First, Amazon will fight tooth and nail to resist laws like this one. Online retailers have long been dangerously dependent on paying low wages in order to stay solvent or occasionally profitable. Laws which stand to drive those costs up are nothing less than an existential threat. If you have any doubt about that, look no further than responses to unionization, which would have a similar impact.
Second, Amazon’s retail business model is worth watching closely in the months ahead. The company is under growing regulatory pressure, with two active Federal Trade Commission lawsuits scrutinizing whether it has employed deceptive and anti-competitive business practices. Its relationship with third party sellers is not good. It’s relationship with salaried staff is also not good. Is this just normal creaking, or is the ship starting to list?

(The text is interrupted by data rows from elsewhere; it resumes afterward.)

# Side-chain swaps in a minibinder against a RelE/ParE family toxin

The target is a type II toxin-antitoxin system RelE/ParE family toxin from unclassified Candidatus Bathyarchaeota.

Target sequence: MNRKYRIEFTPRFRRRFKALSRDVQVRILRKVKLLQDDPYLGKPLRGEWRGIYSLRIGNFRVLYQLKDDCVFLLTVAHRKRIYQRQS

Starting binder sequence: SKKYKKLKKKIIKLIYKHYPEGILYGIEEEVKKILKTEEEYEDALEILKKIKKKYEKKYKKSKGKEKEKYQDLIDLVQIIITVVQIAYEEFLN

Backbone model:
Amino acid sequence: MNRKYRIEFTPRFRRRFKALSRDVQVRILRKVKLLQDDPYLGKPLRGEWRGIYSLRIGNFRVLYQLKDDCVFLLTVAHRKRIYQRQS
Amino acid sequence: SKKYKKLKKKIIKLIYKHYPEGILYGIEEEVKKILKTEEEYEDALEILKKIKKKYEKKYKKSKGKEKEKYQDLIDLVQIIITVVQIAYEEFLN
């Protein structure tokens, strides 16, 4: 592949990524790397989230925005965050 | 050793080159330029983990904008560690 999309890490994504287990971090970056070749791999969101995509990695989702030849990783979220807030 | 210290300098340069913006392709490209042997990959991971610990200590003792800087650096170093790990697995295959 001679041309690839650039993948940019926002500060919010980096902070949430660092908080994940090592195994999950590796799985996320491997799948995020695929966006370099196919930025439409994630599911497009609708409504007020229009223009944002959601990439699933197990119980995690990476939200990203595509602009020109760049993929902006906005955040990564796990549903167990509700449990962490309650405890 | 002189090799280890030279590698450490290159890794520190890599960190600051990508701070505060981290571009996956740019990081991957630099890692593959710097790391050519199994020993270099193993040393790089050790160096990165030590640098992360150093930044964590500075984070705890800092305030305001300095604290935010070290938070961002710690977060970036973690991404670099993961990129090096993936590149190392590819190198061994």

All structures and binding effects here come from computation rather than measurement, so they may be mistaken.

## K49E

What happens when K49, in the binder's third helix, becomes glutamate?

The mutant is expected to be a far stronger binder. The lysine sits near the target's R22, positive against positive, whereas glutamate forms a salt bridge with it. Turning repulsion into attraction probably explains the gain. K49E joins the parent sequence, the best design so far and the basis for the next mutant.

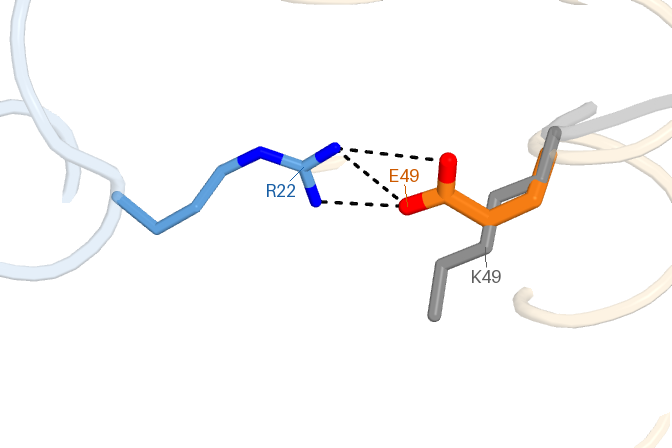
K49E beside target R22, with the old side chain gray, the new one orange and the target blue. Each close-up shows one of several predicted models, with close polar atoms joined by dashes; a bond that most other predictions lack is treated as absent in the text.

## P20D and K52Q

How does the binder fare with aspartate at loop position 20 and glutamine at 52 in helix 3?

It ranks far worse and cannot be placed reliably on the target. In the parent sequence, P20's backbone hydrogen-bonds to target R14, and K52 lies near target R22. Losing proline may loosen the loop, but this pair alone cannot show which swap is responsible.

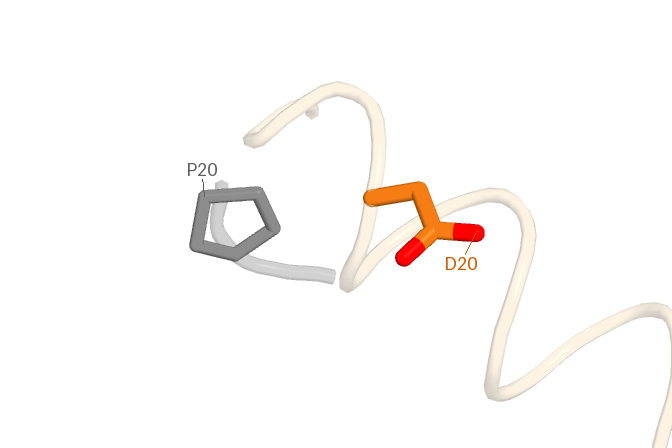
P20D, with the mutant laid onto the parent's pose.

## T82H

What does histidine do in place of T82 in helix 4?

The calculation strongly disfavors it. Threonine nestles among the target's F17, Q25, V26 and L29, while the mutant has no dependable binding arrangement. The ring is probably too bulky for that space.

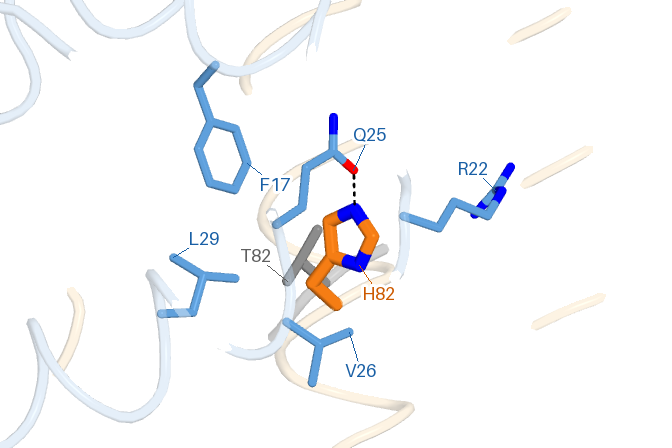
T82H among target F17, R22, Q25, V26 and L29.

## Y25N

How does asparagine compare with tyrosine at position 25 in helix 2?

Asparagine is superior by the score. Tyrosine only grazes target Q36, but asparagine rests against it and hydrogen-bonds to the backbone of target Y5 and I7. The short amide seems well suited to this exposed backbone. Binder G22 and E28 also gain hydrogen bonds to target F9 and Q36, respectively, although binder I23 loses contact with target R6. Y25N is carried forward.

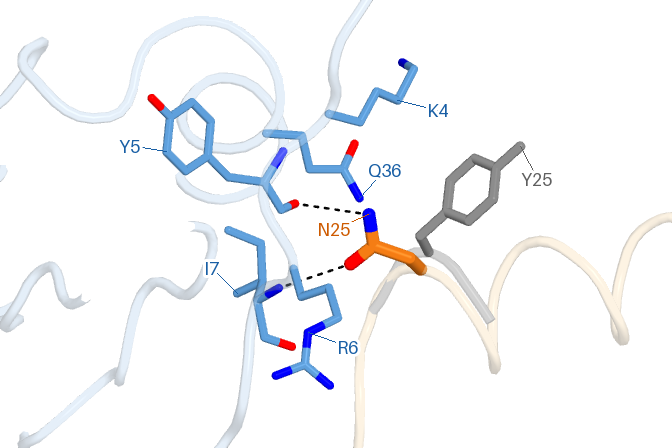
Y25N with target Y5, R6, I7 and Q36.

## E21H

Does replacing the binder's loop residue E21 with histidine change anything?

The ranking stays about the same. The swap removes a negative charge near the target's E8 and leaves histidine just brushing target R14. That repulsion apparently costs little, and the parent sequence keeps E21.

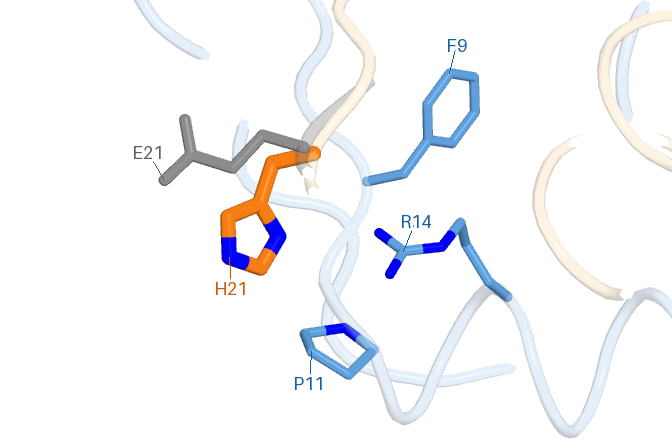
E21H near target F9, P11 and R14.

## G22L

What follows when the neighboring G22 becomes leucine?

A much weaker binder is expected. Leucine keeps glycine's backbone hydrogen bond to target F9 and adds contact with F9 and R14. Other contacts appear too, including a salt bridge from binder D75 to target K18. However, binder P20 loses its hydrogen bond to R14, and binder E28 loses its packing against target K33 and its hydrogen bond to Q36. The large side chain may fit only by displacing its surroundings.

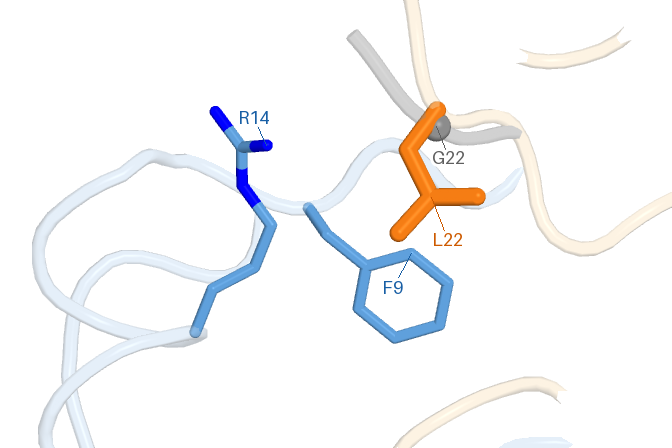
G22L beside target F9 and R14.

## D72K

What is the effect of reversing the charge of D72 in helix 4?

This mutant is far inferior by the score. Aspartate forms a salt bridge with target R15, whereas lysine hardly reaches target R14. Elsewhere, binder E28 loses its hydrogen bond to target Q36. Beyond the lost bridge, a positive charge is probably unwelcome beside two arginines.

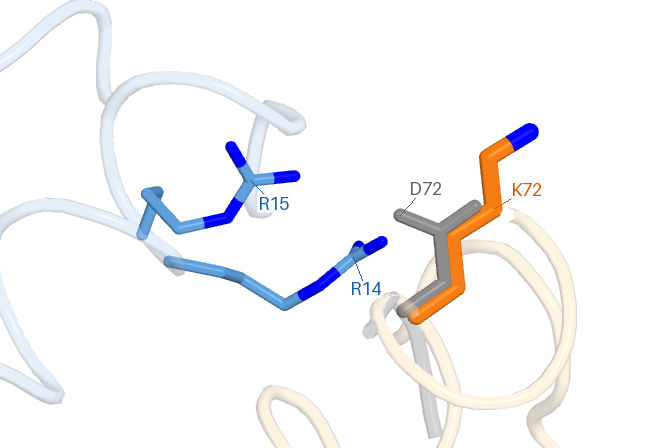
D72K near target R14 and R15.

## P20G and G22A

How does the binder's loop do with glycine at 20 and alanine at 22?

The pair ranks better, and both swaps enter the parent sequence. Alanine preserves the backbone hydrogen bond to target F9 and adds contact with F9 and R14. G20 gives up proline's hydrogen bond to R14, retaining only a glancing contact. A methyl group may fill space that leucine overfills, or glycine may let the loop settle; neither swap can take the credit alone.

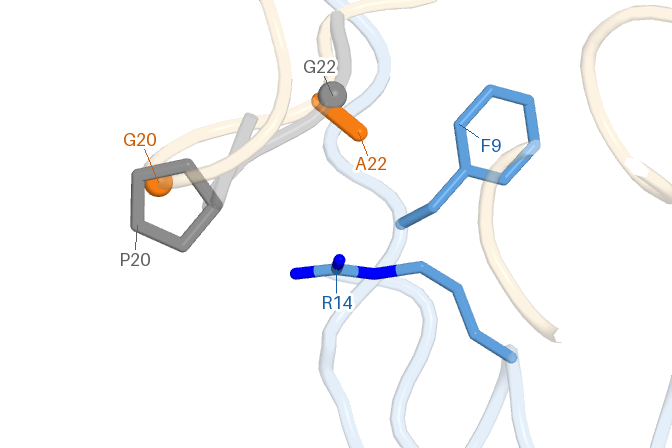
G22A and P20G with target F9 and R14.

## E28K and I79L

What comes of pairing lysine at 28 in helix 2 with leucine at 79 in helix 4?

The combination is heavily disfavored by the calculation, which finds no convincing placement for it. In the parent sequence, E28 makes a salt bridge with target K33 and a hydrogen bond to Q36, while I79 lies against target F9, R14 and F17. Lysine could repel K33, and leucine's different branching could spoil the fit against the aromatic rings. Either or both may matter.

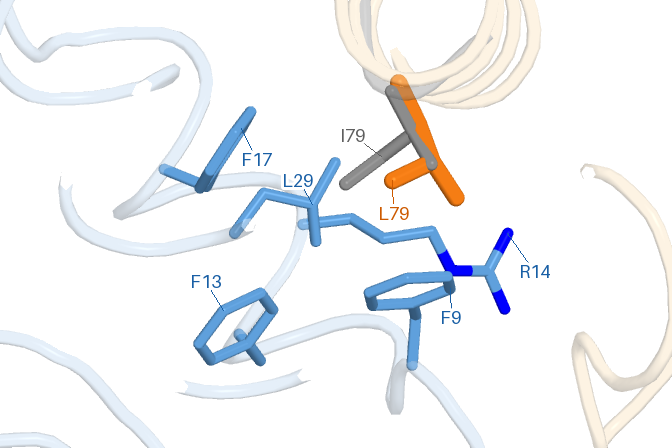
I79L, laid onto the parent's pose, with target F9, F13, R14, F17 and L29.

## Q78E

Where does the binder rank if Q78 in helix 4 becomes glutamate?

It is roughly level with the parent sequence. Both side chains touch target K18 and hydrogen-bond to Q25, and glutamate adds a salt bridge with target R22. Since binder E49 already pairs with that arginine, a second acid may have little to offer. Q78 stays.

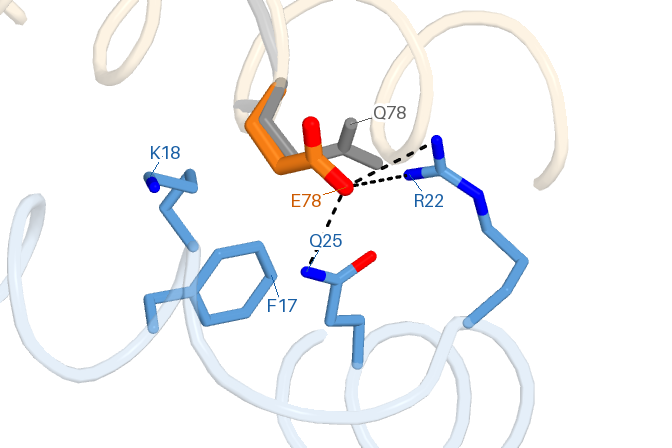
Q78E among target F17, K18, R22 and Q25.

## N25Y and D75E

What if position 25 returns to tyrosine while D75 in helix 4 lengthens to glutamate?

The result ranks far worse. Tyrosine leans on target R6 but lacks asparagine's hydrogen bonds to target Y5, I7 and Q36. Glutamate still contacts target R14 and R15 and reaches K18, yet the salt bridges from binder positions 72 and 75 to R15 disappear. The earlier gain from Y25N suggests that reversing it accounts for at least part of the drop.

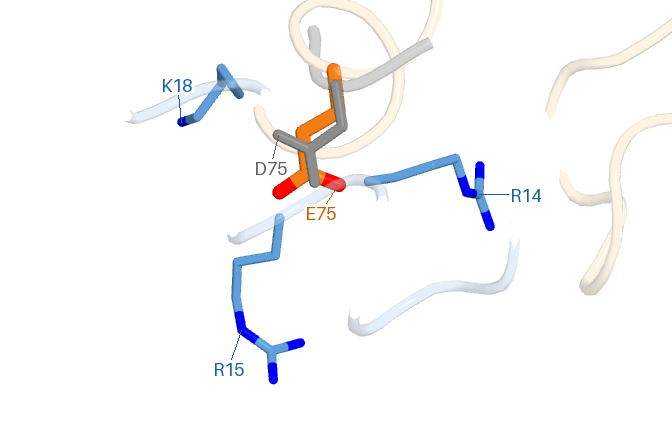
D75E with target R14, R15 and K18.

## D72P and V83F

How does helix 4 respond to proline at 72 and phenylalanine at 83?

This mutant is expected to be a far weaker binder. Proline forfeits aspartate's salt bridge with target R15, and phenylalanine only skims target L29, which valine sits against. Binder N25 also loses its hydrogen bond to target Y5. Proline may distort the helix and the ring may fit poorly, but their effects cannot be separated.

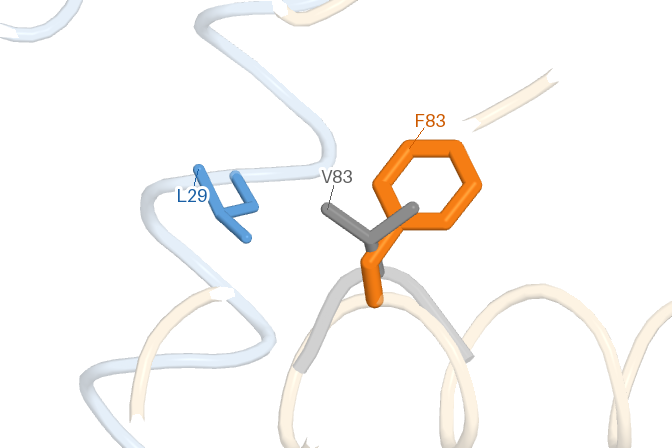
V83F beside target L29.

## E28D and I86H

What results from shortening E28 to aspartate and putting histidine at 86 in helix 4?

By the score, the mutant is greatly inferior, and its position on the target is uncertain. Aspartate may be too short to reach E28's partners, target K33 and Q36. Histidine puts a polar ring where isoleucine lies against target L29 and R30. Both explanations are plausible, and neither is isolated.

If so, it illustrates the risk of building a strategy on a shaky assumption. Like the assumption that warehouse labor will stay dirt cheap forever, and that regulators, unions, workers, and other stakeholders will never exert themselves.
When we see increases in the kind of flagrant lawbreaking on display here, it exposes something about the corporate state of mind.
Add to that Amazon’s recently increased reliance on deception and misrepresentation, legal maneuvering, and rampant pissing contests with regulators, and we might be glimpsing an uptick in anxiety among senior executives. The corporate amygdala seems to be in charge more often.
This may explain why Amazon continues to pile up cash instead of investing in its workforce. Could be someone thinks a storm is coming.
TC is an independent writer and expert in organizational leadership. He is a former Amazon general manager with seven peak seasons of operational experience.